In this study, we developed 15 microsatellite markers in P. australis, 10 of which were polymorphic. The optimization of 10 polymorphic microsatellite markers for P. australis will be useful for revealing levels of genetic diversity, range expansion, and the evolutionary relationships that may inform future assisted migrations or population enhancements (Gustafsson, 2000; Vallee et al., 2004; Kingsford and Watson, 2011). The successful cross-amplification to P. bernaysii indicates a similarity between the congeners, which is not surprising given the species was suggested to be a color morph of P. australis (Nicholls, 1950; Jones, 2006). These microsatellite markers may be useful in clarifying the genetic relatedness between Australian P. australis, P. bernaysii, and Southeast Asian P. tancarvilleae (Harrison et al., 2005).

Appendix 1.

Voucher information for Phaius species used in this study.

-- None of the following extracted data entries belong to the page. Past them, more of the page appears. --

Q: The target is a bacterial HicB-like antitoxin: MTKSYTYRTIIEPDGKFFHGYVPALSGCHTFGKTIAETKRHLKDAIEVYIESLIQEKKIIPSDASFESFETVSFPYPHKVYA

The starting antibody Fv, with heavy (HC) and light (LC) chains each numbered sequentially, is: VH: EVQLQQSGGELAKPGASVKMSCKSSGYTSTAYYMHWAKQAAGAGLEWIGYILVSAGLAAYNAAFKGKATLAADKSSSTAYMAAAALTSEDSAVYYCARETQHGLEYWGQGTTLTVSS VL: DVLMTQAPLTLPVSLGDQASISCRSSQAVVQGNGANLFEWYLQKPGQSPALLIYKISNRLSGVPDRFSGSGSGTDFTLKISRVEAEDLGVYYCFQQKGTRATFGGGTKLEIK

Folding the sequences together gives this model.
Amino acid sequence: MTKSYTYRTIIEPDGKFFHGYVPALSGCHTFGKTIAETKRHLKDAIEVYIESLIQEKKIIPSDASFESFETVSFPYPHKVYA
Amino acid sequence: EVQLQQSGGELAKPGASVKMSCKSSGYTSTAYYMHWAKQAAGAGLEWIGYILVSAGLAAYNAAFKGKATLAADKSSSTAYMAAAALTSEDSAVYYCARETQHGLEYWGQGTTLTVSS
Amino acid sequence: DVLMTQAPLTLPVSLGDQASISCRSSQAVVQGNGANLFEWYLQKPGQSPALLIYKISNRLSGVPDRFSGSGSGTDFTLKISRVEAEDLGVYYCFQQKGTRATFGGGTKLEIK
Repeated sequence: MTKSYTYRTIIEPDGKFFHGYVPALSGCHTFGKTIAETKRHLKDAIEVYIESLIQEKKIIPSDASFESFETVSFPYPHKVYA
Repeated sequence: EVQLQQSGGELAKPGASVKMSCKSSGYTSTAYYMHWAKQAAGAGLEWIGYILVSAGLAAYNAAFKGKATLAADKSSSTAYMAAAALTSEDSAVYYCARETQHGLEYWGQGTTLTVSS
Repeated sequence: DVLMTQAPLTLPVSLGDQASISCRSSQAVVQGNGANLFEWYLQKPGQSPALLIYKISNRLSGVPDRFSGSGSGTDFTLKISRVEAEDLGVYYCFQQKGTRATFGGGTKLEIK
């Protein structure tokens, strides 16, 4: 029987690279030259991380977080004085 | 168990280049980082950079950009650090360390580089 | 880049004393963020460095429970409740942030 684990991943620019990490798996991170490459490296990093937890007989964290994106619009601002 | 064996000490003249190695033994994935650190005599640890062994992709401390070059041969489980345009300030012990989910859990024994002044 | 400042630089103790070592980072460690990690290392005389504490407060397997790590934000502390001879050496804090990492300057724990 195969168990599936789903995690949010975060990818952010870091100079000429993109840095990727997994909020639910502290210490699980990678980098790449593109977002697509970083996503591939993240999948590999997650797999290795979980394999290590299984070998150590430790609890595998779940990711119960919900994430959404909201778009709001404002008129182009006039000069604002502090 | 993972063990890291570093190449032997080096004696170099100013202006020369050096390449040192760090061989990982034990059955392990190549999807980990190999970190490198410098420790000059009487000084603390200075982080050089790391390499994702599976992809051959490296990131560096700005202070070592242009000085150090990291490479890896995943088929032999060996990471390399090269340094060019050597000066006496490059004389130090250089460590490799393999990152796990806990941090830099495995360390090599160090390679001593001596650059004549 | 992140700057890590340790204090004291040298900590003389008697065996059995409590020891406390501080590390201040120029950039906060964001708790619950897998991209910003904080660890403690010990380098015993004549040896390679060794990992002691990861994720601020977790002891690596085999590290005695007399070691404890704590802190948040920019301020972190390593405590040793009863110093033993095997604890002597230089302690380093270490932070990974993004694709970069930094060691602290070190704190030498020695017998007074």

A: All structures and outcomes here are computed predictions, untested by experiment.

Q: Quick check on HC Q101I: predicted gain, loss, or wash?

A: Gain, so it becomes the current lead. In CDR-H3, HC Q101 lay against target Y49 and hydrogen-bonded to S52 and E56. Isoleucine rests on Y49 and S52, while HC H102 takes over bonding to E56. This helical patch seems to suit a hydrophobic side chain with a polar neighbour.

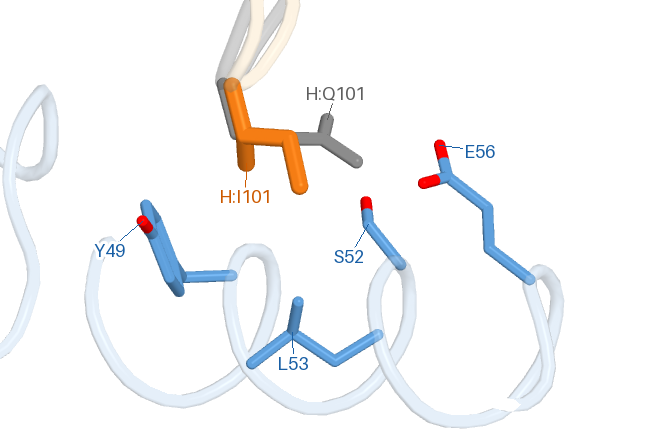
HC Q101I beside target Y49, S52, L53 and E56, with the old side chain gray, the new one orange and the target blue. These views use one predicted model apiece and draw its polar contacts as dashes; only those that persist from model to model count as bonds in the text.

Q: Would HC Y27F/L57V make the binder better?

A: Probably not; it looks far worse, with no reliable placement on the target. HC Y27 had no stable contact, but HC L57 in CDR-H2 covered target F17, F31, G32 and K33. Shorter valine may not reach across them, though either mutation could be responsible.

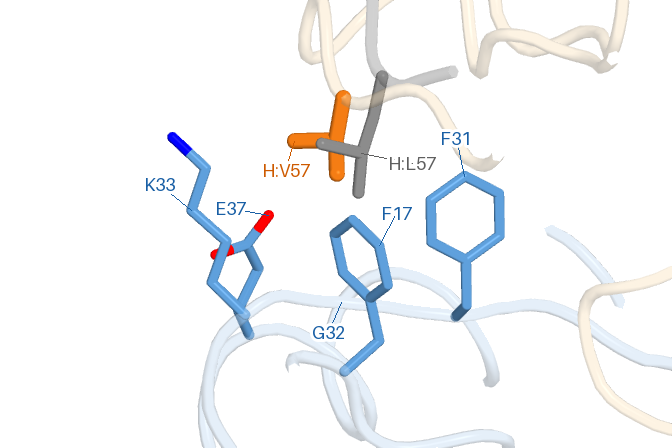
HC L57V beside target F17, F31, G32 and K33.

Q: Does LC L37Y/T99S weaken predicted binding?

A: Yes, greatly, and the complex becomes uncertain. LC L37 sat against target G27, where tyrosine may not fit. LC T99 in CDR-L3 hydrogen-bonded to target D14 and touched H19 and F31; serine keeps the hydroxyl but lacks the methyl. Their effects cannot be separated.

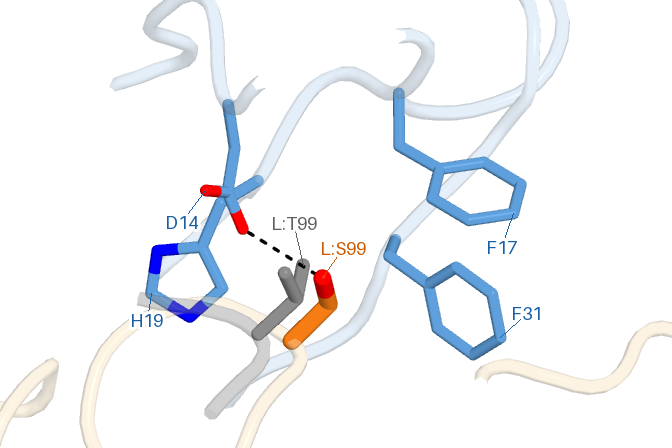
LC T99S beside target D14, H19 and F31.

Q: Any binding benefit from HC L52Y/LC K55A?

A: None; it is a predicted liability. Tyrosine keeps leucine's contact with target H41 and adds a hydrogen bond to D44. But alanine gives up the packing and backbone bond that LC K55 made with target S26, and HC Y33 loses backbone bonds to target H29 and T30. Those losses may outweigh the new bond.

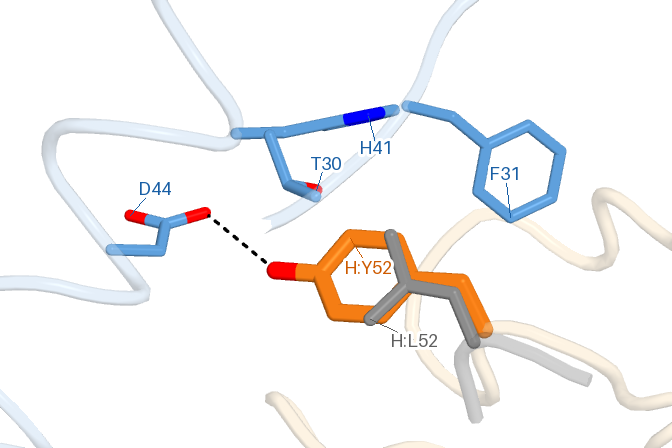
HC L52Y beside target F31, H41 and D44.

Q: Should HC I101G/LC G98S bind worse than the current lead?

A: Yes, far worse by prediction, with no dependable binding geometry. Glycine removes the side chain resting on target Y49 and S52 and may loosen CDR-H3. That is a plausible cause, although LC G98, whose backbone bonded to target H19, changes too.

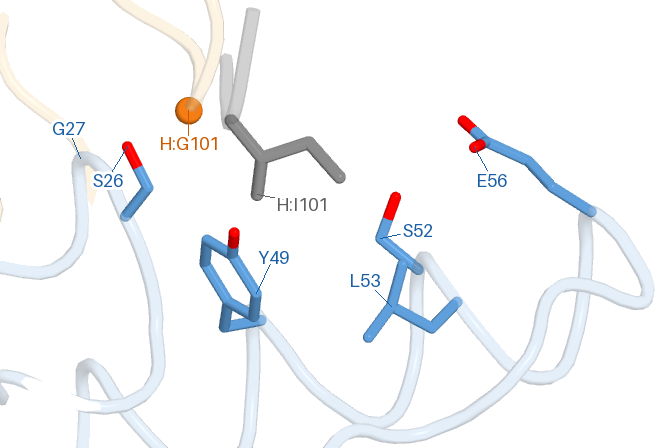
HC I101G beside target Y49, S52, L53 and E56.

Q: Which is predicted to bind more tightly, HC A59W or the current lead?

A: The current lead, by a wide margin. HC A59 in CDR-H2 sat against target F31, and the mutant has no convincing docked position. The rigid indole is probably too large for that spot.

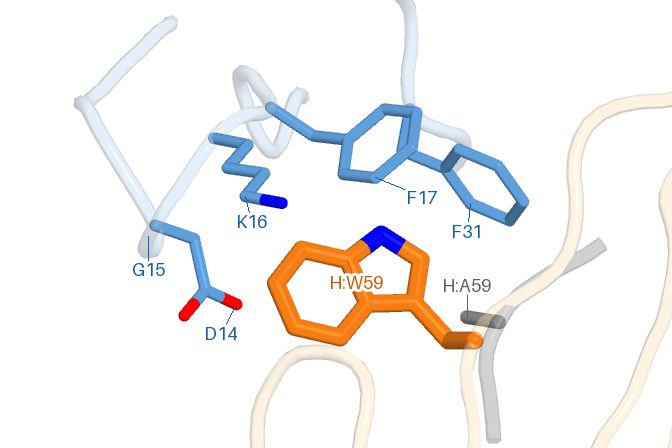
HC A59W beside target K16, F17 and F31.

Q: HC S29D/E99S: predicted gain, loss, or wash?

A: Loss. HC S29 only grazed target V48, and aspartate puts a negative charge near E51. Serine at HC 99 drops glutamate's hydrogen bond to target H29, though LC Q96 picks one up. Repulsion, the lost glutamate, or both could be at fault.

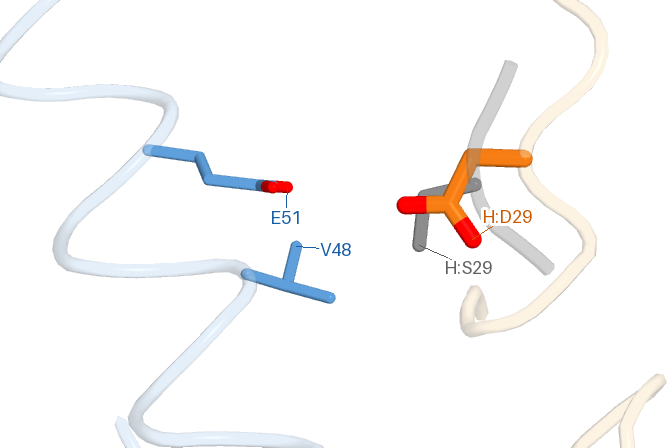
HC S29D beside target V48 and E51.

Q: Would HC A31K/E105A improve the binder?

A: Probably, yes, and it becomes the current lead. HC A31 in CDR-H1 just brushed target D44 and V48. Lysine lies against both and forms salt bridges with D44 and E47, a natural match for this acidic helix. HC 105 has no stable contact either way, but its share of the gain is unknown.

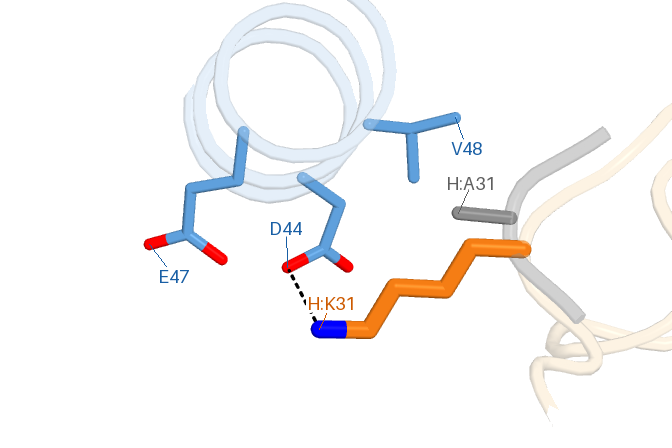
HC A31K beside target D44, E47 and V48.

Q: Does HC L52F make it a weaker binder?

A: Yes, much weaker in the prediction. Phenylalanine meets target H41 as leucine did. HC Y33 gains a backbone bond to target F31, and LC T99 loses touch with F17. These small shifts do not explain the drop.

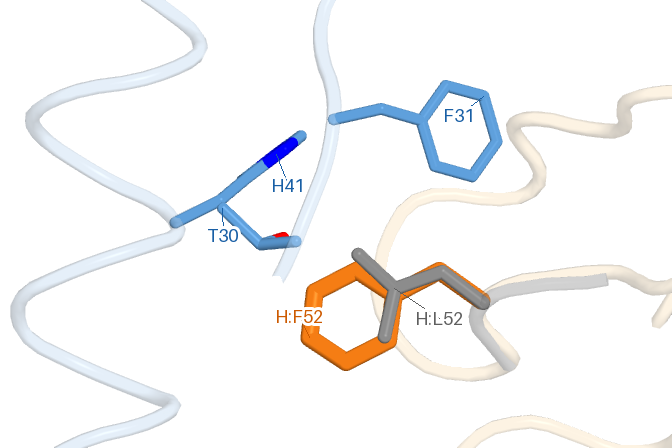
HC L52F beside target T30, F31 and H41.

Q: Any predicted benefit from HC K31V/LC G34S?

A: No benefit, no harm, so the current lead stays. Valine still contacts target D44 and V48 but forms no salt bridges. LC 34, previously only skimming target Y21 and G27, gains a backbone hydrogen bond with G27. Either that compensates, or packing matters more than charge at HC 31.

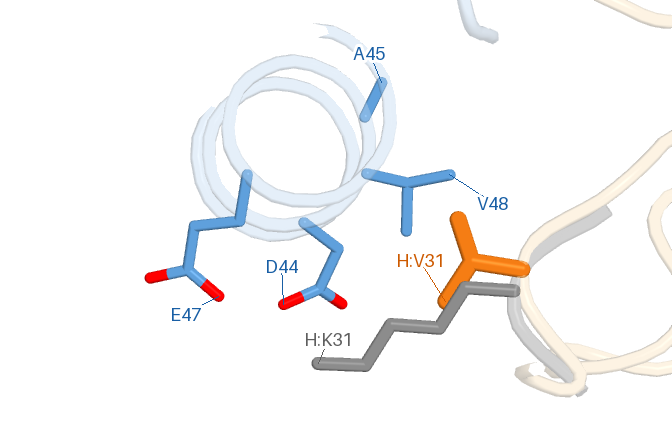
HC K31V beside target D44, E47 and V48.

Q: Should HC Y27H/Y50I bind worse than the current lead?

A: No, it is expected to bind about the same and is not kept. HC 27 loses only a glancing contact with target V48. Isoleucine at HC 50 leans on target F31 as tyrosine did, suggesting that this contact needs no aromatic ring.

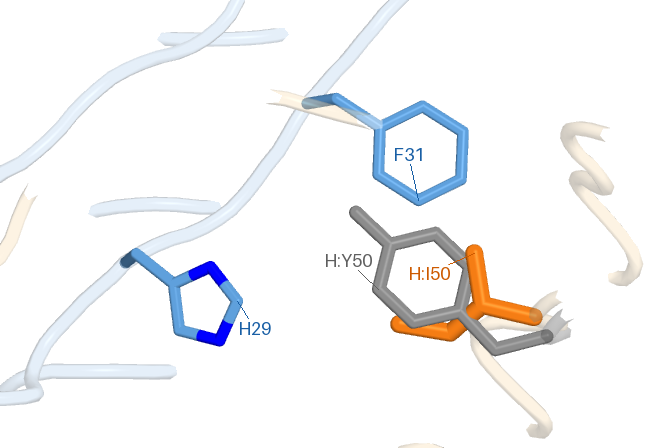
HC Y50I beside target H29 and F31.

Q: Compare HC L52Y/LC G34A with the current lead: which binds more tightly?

Species	Voucher specimen accession no.a	Collection locality	Geographic coordinates	n
P. australis F. Muell.	BRI AQ0890327	Atherton Tableland	−17.108, 145.426	29
P. australis	BRI AQ0890325	Atherton Tableland 2	−17.125, 145.367	28
P. australis	BRI AQ0890339	Byfield	−22.800, 150.800	3
P. australis	BRI AQ0890329	Blackdown Tableland	−23.904, 149.193	30
P. bernaysii Rowland ex Rchb. f.	BRI AQ0890313	Myora Conservation Park	−27.475, 153.419	9

Note: n = number of individuals sampled.

One voucher per population deposited at the Queensland Herbarium (BRI), Brisbane, Australia.